Welcome to the bootcamp
Over the next 18 sections you'll go from "I've heard of Spark" to confidently designing, building, tuning, and deploying real Spark pipelines that process data at massive scale. This is a hands-on, Python-first course built on Apache Spark 4.0 and PySpark — every concept is reinforced with runnable code, a guided exercise, or a lab, and the back half is built around full projects you can put on a résumé or GitHub.
You don't need any prior distributed-systems or Spark experience.

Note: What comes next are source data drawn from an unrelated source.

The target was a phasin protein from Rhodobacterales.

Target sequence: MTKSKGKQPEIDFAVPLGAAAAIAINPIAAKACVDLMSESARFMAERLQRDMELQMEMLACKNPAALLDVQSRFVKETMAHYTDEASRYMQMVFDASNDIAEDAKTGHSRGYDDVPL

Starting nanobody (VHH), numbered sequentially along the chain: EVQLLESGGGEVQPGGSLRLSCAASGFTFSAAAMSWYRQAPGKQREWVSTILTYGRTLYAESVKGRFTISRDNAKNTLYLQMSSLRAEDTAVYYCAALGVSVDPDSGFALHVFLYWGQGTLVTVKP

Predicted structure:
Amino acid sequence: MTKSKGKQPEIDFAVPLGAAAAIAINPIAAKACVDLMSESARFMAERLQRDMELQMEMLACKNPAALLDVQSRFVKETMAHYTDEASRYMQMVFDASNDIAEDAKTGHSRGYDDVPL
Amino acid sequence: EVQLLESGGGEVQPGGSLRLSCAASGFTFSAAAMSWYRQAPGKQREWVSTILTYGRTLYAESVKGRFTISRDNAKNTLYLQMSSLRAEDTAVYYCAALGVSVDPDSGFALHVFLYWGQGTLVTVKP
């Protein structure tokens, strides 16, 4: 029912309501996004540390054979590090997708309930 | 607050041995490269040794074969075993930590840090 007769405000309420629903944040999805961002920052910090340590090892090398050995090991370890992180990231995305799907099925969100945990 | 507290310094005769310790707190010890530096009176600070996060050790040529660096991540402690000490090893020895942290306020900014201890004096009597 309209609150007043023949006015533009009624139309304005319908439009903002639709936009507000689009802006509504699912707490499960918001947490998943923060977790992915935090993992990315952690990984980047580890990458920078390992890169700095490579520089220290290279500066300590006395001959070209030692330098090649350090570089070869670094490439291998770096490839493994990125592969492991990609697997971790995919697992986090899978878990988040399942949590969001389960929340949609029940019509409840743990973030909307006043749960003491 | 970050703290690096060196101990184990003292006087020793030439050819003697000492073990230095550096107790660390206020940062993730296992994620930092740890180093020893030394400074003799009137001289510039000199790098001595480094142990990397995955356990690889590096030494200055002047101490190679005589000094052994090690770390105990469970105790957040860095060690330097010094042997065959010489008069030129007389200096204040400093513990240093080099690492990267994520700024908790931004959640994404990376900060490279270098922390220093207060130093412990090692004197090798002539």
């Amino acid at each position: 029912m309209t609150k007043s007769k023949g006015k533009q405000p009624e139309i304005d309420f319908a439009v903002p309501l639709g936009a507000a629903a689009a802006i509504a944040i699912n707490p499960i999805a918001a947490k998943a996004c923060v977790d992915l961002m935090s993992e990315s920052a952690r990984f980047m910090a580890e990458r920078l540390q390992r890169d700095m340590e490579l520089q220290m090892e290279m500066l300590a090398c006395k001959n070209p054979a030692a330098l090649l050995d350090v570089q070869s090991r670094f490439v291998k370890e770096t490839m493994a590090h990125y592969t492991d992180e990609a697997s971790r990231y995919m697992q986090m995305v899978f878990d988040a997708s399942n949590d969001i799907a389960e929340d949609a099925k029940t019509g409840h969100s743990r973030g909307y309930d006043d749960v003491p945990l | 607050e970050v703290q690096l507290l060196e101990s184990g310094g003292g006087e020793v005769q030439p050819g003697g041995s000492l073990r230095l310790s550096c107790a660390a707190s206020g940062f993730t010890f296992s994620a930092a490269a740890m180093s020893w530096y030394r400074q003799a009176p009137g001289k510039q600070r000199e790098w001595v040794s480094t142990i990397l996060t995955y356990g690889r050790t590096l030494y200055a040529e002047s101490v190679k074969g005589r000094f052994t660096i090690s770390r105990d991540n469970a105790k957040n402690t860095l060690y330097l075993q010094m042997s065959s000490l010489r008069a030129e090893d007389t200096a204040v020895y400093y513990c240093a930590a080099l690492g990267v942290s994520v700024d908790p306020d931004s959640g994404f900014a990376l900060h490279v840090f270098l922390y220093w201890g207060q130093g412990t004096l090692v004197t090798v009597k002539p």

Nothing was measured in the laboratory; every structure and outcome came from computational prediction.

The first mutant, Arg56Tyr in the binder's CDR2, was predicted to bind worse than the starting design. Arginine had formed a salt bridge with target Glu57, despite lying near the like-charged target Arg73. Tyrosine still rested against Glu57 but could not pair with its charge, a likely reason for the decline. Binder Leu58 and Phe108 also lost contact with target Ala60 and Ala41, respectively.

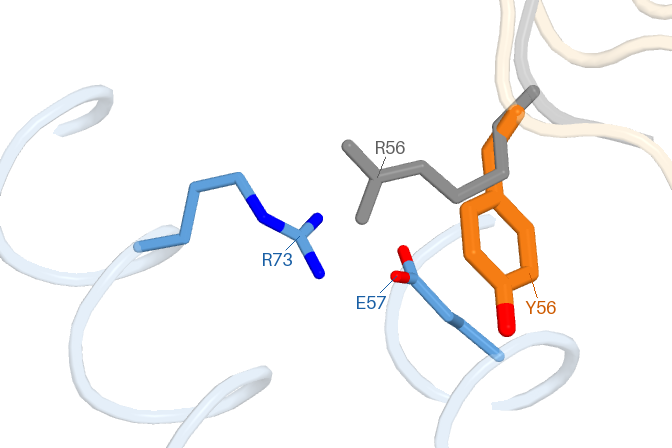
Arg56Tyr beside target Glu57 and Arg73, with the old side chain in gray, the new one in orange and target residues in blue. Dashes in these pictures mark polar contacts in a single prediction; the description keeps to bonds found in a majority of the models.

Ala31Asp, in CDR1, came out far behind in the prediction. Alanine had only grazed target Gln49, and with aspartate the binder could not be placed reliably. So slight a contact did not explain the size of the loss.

If you're comfortable with Python and can read
a SQL SELECT with a JOIN and a GROUP BY, you're ready.
The path you'll walk
The course is a ladder — each rung reuses and extends the skills from the last.
- Foundations — why Big Data exists, how clusters split work, and why Spark beats classic MapReduce.
- Core APIs — RDDs for low-level control, then the DataFrame API and Spark SQL for real analytics.
- Scale & speed — every major file format, joins and shuffles, performance tuning, and Structured Streaming.
- Production — the Delta lakehouse, MLlib, cloud and Kubernetes deployment, Kafka, orchestration, and five capstone projects.
How the course is organized
The roadmap moves deliberately from fundamentals to full applications:
| Phase | Sections | What you'll be able to do |
|---|---|---|
| Foundations | 1–4 | Reason about distributed systems, Spark's architecture, and stand up a Spark 4.0 environment |
| Core APIs | 5–8 | Build pipelines with RDDs, DataFrames, and Spark SQL |
| Data & performance | 9–13 | Read every format, tune joins/shuffles, stream data, and test pipelines |
| Production | 14–18 | Deploy to cloud/K8s, build a lakehouse, train ML models, and ship capstones |
What you'll need
You'll set all of this up in Section 4 — nothing to install yet, just know what's coming:
- Java 17 — Spark 4.0 runs on the JVM and requires a modern JDK.
- Python 3.11+ and PySpark 4 in a virtual environment.
- Docker — for a reproducible local Spark cluster you'll reuse all course.
- A code editor such as VS Code, or Jupyter for interactive work.